Segment Start: INFORMATION SUPPLIED

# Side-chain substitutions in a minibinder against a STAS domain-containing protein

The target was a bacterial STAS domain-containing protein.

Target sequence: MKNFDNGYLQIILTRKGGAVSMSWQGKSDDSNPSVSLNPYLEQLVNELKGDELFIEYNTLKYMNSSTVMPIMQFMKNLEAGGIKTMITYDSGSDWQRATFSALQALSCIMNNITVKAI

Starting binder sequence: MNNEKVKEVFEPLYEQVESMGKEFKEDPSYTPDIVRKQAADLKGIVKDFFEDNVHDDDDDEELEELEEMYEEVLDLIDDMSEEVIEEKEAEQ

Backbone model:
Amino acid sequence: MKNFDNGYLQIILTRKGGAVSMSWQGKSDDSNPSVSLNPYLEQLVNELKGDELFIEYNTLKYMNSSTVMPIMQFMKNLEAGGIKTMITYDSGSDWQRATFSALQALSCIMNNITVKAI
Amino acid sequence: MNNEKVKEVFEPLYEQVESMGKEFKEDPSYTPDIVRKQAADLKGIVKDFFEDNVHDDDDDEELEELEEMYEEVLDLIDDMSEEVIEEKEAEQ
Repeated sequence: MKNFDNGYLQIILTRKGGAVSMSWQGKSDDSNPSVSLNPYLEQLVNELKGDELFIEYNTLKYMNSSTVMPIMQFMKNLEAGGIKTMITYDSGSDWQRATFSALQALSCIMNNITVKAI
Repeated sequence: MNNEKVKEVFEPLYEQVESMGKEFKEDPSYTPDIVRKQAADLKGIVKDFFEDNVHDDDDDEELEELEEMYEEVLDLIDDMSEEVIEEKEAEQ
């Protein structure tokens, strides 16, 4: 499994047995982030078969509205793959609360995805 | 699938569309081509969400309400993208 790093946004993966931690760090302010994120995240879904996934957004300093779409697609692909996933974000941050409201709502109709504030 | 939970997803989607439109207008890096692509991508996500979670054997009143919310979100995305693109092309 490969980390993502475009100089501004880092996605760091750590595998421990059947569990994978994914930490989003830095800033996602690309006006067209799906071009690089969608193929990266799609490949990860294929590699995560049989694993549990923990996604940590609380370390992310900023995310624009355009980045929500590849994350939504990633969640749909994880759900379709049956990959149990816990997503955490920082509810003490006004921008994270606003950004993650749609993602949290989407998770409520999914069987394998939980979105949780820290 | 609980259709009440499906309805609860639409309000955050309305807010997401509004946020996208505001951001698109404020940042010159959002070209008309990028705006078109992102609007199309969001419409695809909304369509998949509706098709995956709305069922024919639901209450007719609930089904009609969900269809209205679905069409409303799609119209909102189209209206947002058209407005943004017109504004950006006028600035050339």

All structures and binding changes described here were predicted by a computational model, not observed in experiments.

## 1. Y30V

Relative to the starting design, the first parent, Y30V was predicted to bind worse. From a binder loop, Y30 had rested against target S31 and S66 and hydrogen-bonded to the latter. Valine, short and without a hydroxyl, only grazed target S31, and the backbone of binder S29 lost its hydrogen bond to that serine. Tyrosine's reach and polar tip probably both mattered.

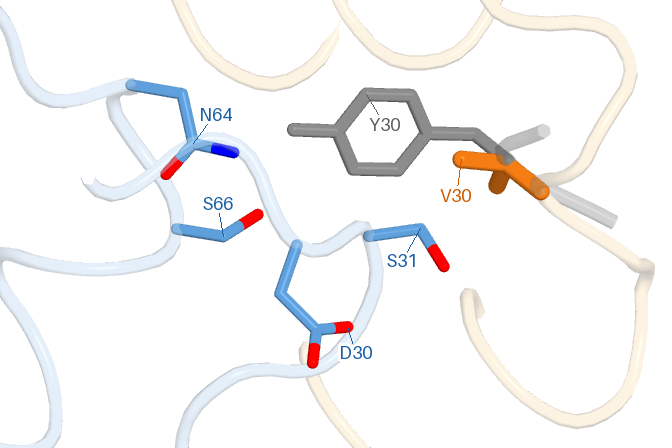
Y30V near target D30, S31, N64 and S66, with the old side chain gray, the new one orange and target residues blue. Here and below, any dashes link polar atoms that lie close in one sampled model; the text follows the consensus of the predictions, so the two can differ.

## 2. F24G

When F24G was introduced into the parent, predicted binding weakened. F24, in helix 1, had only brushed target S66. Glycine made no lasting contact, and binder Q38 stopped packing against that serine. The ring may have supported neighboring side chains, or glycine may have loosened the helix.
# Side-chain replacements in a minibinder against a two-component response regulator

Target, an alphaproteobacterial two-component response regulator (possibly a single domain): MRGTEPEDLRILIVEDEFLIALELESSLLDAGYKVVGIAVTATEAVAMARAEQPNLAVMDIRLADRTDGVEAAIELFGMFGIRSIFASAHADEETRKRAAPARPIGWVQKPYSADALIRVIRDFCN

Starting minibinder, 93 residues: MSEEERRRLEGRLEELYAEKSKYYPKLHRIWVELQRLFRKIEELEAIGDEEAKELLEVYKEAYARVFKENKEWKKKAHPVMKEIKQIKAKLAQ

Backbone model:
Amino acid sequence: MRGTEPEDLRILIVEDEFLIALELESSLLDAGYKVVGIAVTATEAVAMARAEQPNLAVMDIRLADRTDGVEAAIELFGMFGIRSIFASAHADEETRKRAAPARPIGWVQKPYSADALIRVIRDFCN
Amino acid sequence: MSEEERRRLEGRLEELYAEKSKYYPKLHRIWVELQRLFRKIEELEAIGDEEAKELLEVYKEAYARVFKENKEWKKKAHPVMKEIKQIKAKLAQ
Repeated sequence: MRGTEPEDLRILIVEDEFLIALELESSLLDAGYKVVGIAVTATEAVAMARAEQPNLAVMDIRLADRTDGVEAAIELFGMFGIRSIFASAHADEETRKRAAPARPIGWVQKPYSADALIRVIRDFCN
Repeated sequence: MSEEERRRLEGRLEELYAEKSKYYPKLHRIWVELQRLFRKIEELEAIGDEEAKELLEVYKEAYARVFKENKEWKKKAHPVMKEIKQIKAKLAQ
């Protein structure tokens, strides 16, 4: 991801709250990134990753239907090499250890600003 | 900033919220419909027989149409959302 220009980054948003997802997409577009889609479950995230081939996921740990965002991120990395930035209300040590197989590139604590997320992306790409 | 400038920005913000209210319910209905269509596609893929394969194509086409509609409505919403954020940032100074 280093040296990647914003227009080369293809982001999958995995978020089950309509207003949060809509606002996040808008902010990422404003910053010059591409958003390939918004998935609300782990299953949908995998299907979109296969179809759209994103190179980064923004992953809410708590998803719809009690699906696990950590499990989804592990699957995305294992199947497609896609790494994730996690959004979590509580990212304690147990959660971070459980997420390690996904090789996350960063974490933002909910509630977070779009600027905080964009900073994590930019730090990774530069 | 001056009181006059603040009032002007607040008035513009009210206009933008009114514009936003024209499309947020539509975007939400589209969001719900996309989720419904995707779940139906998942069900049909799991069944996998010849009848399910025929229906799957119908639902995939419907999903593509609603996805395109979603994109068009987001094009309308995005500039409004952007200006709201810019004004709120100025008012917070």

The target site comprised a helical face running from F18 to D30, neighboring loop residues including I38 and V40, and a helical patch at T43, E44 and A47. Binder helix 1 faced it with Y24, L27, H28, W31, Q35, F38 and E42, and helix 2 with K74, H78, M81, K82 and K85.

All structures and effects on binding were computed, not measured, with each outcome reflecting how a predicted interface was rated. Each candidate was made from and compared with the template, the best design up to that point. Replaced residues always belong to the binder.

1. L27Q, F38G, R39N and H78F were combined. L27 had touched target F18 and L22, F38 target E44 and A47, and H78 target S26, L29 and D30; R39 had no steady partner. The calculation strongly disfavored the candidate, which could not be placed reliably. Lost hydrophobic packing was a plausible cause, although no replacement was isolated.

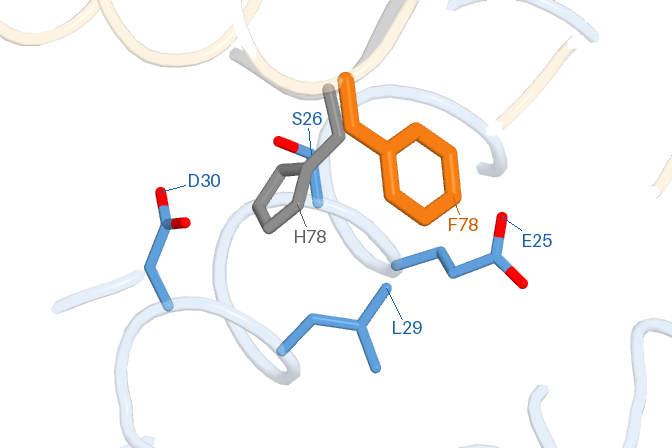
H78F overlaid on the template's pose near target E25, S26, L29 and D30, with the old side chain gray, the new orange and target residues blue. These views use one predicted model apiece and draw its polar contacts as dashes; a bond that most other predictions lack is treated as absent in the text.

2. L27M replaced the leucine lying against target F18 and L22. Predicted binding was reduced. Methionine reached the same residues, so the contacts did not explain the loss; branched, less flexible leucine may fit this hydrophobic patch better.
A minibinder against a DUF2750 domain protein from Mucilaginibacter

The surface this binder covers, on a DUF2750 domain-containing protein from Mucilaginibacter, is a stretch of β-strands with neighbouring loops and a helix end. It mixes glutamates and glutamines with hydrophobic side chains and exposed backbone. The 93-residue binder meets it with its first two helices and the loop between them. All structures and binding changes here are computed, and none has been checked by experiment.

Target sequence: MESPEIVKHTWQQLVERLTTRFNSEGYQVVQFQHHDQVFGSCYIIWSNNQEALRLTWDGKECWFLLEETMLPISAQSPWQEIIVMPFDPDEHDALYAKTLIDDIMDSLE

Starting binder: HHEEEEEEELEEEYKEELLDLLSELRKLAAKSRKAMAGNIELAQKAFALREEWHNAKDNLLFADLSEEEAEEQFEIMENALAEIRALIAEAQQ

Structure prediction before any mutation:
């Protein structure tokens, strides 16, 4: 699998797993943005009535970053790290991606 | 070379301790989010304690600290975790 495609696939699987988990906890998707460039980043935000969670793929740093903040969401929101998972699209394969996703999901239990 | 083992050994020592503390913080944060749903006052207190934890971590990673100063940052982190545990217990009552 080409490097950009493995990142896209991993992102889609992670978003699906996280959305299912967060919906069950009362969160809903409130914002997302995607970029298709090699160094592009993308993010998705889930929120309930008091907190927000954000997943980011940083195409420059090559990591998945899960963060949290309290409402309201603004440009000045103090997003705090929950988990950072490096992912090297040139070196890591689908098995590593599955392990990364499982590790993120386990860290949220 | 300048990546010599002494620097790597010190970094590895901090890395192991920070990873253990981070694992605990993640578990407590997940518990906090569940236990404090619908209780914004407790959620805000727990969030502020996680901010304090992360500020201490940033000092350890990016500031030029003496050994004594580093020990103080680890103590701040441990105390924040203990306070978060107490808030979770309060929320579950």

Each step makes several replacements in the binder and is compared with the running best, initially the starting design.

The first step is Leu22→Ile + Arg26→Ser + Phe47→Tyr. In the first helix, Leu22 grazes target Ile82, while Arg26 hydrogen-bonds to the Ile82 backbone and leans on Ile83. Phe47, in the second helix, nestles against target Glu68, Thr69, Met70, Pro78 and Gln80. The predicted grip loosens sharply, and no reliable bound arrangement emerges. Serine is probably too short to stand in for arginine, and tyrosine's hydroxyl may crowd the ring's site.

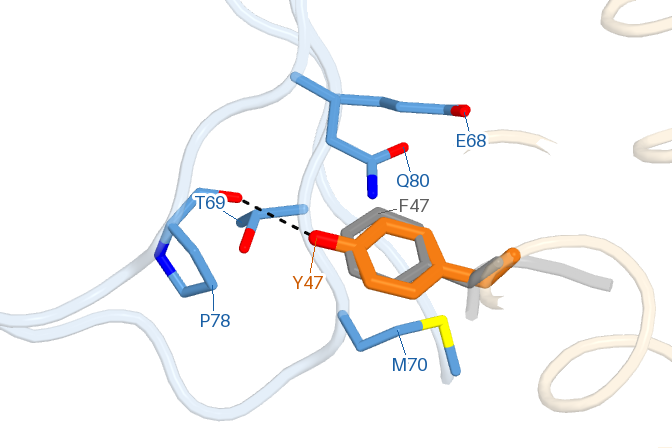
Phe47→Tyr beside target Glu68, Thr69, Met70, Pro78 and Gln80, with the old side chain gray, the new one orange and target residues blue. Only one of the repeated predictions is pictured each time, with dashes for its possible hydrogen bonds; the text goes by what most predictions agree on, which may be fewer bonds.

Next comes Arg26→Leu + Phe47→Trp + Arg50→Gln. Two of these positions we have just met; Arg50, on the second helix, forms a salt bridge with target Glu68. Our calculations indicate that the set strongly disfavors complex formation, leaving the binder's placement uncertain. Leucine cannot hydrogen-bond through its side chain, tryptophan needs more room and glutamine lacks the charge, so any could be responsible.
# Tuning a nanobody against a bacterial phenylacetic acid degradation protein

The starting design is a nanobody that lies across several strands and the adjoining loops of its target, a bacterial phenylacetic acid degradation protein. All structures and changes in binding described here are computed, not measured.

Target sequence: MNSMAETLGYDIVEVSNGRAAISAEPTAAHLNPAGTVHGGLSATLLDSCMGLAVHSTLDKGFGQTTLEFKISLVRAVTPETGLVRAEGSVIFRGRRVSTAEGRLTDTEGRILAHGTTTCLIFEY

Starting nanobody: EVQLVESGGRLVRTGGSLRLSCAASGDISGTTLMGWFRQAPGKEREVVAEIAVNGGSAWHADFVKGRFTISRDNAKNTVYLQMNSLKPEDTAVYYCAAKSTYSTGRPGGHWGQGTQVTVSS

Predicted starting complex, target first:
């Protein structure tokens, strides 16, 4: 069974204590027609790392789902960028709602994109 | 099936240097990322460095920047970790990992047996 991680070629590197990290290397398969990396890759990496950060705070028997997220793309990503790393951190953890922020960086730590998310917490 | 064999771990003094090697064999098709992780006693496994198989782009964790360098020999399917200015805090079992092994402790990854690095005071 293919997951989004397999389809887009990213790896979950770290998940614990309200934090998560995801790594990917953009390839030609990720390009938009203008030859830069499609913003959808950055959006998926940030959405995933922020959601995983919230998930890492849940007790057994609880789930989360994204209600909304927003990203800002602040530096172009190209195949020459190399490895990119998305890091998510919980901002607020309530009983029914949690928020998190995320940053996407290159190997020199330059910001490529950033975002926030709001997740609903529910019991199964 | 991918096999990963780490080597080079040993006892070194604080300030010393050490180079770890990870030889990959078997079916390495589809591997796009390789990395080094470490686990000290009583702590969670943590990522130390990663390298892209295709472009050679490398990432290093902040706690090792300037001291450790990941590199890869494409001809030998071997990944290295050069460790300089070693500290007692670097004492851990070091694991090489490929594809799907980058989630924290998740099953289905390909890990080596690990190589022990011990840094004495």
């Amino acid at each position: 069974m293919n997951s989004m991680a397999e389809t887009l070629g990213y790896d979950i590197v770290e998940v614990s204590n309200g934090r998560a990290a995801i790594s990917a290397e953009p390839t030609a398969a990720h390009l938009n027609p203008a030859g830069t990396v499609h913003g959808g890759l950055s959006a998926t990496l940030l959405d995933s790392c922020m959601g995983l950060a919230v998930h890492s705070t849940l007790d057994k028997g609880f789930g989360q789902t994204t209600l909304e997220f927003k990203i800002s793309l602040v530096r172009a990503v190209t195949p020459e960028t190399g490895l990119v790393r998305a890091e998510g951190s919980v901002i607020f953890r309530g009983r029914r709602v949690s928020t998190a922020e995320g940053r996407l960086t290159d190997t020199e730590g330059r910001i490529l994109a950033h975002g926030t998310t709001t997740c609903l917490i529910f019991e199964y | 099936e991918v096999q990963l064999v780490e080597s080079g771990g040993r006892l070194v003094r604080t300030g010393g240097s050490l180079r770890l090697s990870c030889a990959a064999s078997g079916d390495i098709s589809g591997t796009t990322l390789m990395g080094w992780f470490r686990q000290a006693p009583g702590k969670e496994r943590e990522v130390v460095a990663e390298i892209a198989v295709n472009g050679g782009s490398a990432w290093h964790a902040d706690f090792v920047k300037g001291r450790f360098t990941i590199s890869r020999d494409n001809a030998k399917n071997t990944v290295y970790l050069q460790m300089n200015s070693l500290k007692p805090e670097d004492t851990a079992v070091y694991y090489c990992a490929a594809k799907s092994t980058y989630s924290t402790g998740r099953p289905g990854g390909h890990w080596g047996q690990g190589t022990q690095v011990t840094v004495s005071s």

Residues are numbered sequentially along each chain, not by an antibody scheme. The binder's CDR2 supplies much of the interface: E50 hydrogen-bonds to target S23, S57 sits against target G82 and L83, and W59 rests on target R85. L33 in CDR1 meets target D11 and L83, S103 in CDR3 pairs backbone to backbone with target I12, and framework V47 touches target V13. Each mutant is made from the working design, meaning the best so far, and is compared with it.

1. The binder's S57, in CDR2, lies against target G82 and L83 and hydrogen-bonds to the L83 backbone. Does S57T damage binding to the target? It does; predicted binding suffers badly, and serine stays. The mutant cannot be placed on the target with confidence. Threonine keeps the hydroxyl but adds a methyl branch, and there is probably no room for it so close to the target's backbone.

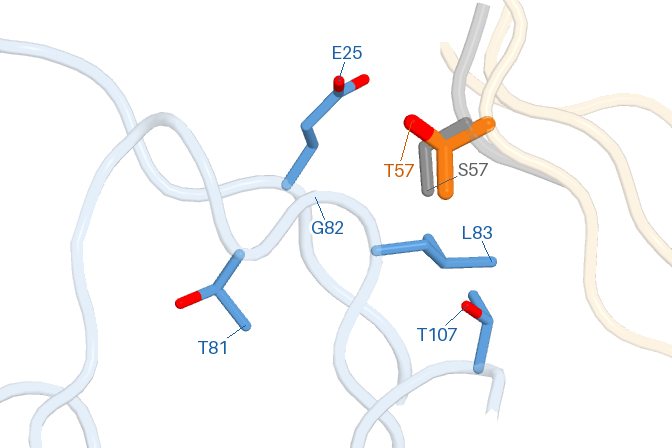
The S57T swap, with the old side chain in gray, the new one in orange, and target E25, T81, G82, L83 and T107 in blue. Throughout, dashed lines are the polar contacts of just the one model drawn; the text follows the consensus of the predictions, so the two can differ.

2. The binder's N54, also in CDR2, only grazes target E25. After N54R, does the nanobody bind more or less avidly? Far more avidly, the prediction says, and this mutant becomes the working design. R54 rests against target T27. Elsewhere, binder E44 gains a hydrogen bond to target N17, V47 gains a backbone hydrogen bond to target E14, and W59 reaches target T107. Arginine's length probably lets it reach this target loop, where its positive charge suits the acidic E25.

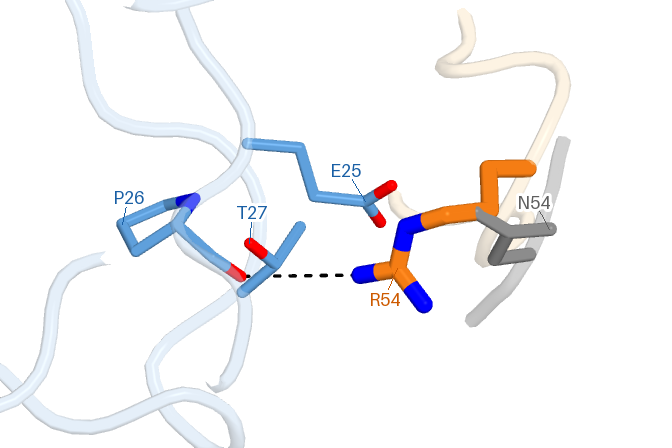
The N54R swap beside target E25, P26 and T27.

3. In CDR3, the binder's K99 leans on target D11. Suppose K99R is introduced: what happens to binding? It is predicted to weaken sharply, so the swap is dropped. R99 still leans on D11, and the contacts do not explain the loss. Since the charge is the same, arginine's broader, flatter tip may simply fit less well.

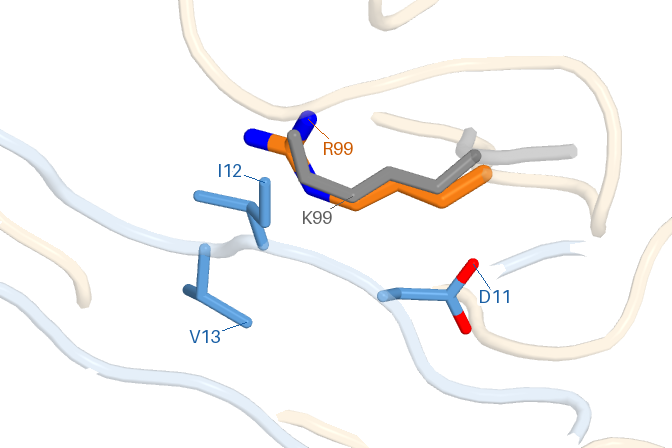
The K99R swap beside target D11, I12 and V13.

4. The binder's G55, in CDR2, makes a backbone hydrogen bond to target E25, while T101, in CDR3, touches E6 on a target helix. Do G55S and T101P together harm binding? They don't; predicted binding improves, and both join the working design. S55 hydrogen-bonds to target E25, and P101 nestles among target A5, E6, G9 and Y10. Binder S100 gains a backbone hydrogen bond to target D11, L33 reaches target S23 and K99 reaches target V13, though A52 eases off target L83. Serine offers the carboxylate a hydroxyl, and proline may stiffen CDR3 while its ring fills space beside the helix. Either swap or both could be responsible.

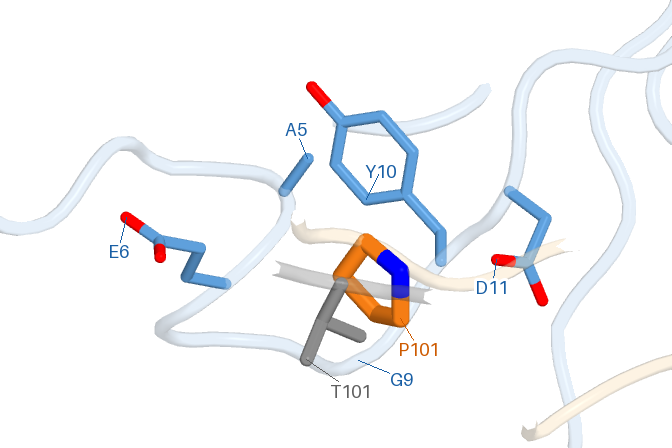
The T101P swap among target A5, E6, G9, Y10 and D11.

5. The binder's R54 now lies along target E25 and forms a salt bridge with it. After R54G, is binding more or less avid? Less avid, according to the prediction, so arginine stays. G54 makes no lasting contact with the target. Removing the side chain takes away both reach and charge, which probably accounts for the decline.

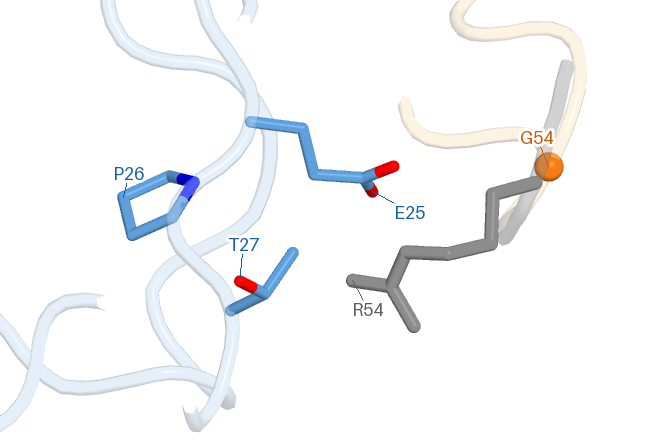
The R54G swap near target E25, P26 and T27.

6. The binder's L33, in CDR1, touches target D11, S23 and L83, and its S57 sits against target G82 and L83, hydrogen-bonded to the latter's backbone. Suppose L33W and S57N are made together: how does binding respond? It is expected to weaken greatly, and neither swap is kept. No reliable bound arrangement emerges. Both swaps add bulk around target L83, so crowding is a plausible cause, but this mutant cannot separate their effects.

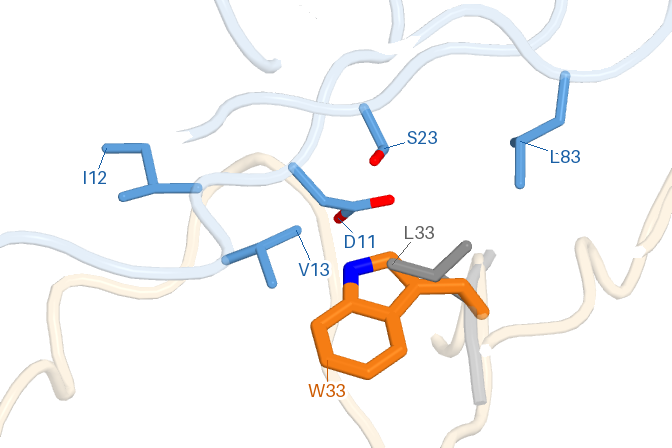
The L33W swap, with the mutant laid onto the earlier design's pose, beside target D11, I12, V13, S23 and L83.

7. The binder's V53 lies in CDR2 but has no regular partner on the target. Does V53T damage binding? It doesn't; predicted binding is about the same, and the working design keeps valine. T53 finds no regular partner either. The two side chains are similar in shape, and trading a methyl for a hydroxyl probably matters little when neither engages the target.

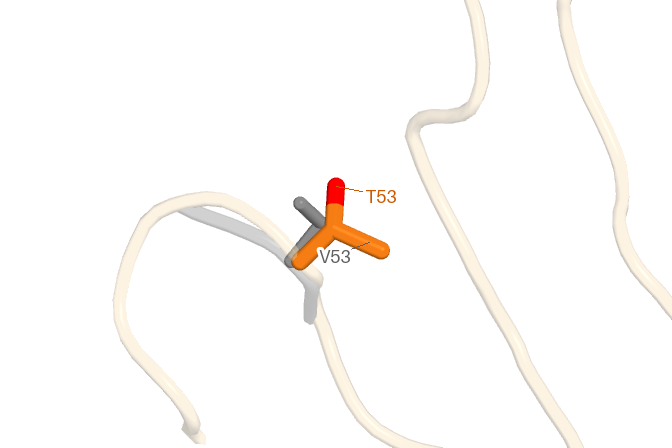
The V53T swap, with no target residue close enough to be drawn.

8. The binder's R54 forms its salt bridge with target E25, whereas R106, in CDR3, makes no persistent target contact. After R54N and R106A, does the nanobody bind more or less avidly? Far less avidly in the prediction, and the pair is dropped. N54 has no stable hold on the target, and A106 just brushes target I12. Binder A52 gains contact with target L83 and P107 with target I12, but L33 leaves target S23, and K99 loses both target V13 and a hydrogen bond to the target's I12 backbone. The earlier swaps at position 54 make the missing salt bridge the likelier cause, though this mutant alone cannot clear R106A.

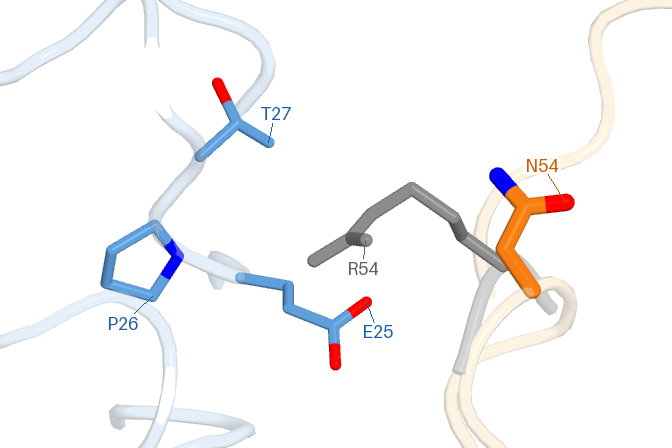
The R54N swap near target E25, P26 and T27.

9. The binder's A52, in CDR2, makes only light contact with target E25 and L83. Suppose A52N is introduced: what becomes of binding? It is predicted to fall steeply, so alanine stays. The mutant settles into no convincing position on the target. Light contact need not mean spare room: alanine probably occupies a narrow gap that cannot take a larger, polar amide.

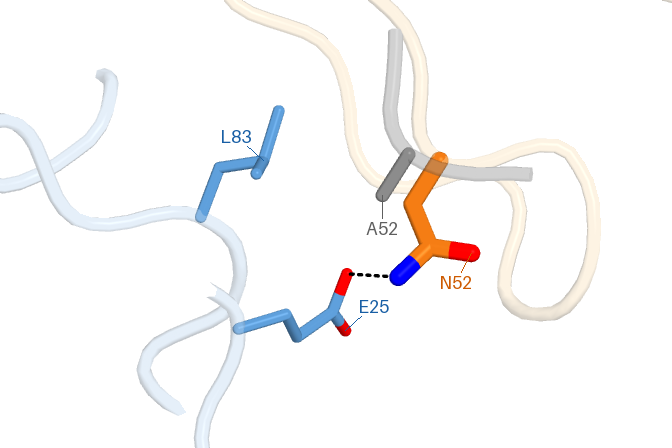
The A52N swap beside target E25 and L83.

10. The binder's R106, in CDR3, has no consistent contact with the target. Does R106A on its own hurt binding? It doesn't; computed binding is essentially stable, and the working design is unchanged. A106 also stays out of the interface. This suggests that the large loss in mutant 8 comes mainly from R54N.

Segment End: INFORMATION SUPPLIED

§ **THE TASK**:
Every line holding the word "phenylacetic" should be copied out of the records above.

§ **OUTPUT OF THE TASK**:
# Tuning a nanobody against a bacterial phenylacetic acid degradation protein
The starting design is a nanobody that lies across several strands and the adjoining loops of its target, a bacterial phenylacetic acid degradation protein. All structures and changes in binding described here are computed, not measured.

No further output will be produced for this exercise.